Find and copy each line of the records where the string "while" shows up.

(Data items)
════════

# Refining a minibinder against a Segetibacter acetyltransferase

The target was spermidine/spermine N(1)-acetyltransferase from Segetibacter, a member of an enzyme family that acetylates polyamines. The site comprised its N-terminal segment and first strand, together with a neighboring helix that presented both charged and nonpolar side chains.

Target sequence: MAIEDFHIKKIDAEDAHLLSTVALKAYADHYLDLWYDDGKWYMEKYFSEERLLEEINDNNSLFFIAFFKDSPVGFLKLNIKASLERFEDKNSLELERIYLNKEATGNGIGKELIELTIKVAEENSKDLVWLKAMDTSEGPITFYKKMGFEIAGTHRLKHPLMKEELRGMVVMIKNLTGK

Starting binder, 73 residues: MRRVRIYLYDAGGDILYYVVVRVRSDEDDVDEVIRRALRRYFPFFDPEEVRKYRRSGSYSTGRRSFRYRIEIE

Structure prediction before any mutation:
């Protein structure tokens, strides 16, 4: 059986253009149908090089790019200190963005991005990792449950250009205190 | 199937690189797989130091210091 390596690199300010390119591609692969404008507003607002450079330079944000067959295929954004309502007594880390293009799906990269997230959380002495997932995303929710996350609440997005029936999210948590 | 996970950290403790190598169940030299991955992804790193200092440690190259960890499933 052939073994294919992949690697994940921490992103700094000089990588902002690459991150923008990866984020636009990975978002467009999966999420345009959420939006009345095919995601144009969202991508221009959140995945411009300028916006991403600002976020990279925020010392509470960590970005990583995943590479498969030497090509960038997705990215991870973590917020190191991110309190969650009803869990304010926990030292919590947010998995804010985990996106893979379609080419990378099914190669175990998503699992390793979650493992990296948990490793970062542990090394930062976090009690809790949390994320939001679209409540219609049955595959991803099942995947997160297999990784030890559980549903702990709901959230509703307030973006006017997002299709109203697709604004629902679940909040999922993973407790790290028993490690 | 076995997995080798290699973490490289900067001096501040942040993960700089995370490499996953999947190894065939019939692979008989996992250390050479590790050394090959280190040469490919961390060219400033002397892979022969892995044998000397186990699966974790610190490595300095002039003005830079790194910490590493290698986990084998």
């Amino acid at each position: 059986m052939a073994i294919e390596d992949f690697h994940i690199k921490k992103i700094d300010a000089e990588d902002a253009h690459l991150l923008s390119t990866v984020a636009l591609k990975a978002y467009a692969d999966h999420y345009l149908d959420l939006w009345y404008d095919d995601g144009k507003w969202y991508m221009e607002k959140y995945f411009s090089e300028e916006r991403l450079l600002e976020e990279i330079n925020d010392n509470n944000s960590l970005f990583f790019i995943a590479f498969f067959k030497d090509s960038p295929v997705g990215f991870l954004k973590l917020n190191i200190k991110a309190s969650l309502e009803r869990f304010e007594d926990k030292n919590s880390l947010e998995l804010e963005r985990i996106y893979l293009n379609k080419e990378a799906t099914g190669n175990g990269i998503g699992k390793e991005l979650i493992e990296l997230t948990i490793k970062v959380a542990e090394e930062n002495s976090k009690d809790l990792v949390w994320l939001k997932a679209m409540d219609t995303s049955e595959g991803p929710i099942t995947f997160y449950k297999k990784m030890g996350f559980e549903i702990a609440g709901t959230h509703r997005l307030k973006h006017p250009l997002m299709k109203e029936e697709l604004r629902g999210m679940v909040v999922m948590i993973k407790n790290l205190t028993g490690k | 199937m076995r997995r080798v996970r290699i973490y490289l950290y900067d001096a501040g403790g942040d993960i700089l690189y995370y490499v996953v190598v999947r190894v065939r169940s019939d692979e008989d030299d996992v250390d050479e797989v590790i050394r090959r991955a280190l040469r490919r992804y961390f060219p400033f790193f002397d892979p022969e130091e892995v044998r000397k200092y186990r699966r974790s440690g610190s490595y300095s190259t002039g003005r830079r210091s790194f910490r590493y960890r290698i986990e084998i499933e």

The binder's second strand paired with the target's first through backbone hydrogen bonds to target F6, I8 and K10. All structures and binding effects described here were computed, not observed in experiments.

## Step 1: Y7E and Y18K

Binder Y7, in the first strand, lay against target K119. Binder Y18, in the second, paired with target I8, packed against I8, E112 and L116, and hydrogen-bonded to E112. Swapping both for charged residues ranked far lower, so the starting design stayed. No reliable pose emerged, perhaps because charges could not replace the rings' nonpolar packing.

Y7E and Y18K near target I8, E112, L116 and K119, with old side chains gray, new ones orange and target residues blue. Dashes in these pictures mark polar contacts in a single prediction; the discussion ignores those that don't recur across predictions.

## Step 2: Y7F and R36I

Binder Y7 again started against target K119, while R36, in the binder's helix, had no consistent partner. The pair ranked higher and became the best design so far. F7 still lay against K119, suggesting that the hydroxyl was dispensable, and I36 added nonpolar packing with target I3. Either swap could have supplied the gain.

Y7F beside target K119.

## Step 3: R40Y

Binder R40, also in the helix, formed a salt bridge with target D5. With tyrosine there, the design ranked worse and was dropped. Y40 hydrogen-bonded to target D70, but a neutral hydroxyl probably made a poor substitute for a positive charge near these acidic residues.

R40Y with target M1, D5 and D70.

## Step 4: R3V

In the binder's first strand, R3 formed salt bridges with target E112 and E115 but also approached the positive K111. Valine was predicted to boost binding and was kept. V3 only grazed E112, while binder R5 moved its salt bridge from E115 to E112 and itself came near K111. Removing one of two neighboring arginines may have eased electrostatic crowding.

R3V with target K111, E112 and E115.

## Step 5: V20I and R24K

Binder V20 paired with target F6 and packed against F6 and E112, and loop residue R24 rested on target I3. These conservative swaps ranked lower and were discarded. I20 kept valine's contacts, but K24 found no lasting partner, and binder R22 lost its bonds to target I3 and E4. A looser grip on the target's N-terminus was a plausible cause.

════════

- [Output of the exercise]
Binder Y7 again started against target K119, while R36, in the binder's helix, had no consistent partner. The pair ranked higher and became the best design so far. F7 still lay against K119, suggesting that the hydroxyl was dispensable, and I36 added nonpolar packing with target I3. Either swap could have supplied the gain.
In the binder's first strand, R3 formed salt bridges with target E112 and E115 but also approached the positive K111. Valine was predicted to boost binding and was kept. V3 only grazed E112, while binder R5 moved its salt bridge from E115 to E112 and itself came near K111. Removing one of two neighboring arginines may have eased electrostatic crowding.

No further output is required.